Minister of Home, Jail & Fire Services, Sainik Welfare & Disaster Management Government of United Andhra Pradesh
- In office 1994–1995
- Governor: Krishan Kant
- Chief Minister: N. T. Rama Rao
- Succeeded by: Tulla Devender Goud

Minister of Education, Labour and Employment Government of United Andhra Pradesh
- In office 1985–1989
- Governor: Shankar Dayal Sharma
- Chief Minister: N. T. Rama Rao
- Preceded by: Pasupati Ananda Gajapathi Raju

Member of Legislative Assembly United Andhra Pradesh
- In office 1985–2000
- Preceded by: Konda Lakshma Reddy
- Succeeded by: Sabitha Indra Reddy
- Constituency: Chevella

Personal details
- Born: 4 October 1954 Kowkuntla Village, Chevella, Hyderabad State, India (now Ranga Reddy district, Telangana State, India)
- Died: 22 April 2000 (aged 45) Palmakuru Village, Shamshabad, Rangareddy district, United Andhra Pradesh, India (now Ranga Reddy district, Telangana State, India)
- Cause of death: Car Crash
- Party: Indian National Congress (1998-2000)
- Other political affiliations: Telugu Desam Party (1985-1996) NTR Telugu Desam Party (Lakshmi Parvathi) (1996-1998) Jai Telangana Party (1998)
- Spouse: Sabitha Indra Reddy
- Children: 3

= P. Indra Reddy =

Indian politician

Patlolla Indra Reddy (1954–2000) was a four-term member of Andhra Pradesh Legislative Assembly, former Home Minister of Andhra Pradesh state and founder of Jai Telangana Party.

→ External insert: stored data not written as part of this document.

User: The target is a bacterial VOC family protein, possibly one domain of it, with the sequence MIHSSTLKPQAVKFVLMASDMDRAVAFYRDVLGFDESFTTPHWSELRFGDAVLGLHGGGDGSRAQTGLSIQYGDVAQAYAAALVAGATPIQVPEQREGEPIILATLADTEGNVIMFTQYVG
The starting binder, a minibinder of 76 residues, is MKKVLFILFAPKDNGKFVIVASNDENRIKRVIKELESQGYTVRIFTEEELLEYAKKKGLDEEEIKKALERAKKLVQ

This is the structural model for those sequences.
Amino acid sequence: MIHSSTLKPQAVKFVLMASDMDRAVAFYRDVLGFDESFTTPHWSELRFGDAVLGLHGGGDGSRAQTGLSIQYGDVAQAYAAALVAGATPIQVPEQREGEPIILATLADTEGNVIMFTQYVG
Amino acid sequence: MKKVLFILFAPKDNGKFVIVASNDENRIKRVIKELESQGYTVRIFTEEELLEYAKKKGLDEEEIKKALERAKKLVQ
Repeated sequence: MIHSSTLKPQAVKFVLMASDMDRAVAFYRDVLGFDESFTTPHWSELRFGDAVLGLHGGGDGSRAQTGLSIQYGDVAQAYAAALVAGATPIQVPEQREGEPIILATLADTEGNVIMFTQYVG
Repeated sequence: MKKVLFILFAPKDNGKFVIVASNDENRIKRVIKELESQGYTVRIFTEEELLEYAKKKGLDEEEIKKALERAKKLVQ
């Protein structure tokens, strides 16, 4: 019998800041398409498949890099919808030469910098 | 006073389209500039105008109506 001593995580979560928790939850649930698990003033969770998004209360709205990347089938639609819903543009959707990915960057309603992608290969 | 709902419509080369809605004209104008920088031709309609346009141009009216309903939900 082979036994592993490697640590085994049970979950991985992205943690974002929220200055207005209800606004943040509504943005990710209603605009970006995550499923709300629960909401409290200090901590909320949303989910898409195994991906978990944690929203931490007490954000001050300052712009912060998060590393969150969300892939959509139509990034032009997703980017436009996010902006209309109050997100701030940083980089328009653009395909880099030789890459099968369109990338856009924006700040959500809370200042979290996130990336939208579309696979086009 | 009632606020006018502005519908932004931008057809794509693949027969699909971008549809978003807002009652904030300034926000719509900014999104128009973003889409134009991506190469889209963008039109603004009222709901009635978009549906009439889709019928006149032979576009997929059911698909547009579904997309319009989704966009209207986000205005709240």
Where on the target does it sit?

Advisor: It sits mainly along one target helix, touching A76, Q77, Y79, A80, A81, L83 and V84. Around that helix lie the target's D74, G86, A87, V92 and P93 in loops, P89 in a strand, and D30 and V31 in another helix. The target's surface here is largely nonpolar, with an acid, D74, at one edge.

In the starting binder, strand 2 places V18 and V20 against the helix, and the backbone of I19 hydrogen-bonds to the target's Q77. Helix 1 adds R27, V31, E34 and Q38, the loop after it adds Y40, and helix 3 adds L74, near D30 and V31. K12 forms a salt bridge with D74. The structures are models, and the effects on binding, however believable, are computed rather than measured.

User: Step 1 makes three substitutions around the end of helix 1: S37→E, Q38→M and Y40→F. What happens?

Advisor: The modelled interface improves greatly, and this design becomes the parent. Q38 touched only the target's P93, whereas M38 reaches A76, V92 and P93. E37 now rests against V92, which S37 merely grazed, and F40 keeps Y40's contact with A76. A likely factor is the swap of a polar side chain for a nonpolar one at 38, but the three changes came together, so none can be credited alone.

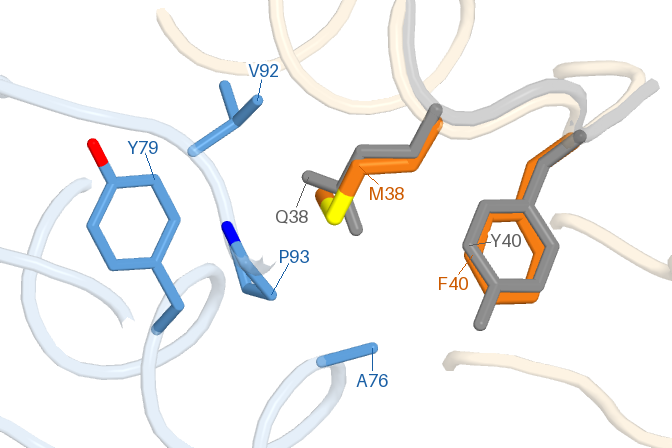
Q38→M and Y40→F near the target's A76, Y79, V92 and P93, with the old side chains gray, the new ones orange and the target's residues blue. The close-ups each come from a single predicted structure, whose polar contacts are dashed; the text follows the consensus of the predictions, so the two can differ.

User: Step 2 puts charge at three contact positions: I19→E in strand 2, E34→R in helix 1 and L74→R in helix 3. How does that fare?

Born on 4 October 1954 at Kowkuntla village in Chevella Mandal Ranga Reddy district to a poor farming family, Reddy studied MA and LLB in Osmania University. He was the elected Law College Student Union President. Indra Reddy was arrested during the emergency for 18 months. After his release he was elected as sarpanch of his village before he joined the TDP in 1985.

Indra was elected to the State Assembly four times. He was first elected on a Telugu Desam Party ticket in 1985 and served as a minister for education and then a minister for labour and employment in the N T Rama Rao Cabinet. He was re-elected on a TDP ticket in 1989 and 1994. He was minister for home, jails and fire services in the NTR cabinet of 1994–95.

During the August 1995 crisis in the TDP, when N T Rama Rao was toppled by his son-in-law N Chandrababu Naidu in a party and family coup, Indra Reddy remained with NTR.
After NTR's death in January 1996, Reddy joined Lakshmi Parvathi's party but soon fell out with her and joined the Congress. He was re-elected to the assembly in the September 1999 poll on a Congress ticket.

==Electoral history==

Year: Constituency; Party; Votes; %; Opponent; Result; Margin
1985: Chevella; TDP; 49,944; 64.91%; K. Vikram Kumar Reddy (INC); Won; 24,960
1989: 55,274; 51.52%; K. Vikram Kumar Reddy (INC); Won; 4,213
1994: 77,284; 63.89%; Patlolla Kista Reddy (INC); Won; 38,443
1999: INC; 73,425; 51.52%; K. Laxma Reddy (TDP); Won; 9,840

==Telangana Movement==

He floated a political party called the "Jai Telangana Party" in the pursuit of a separate state of Telangana. Later this party was merged into the Congress party on the promise of its support for a Telangana state.

==Death and legacy==

He died in a road accident. According to the police, the accident occurred at Palmakuru village near Shamshabad between 0030 and 0100 hrs when the car carrying Reddy rammed into a stationary lorry. Reddy, 46, was accompanied by the Rangareddy District Congress Committee president, two gunmen and the driver. Reddy was returning from his native place -- Chevella – after attending a marriage.

He was succeeded by his wife and three sons. His wife Mrs. Sabitha Indra Reddy was later elected as MLA and she was also a minister in Congress Government.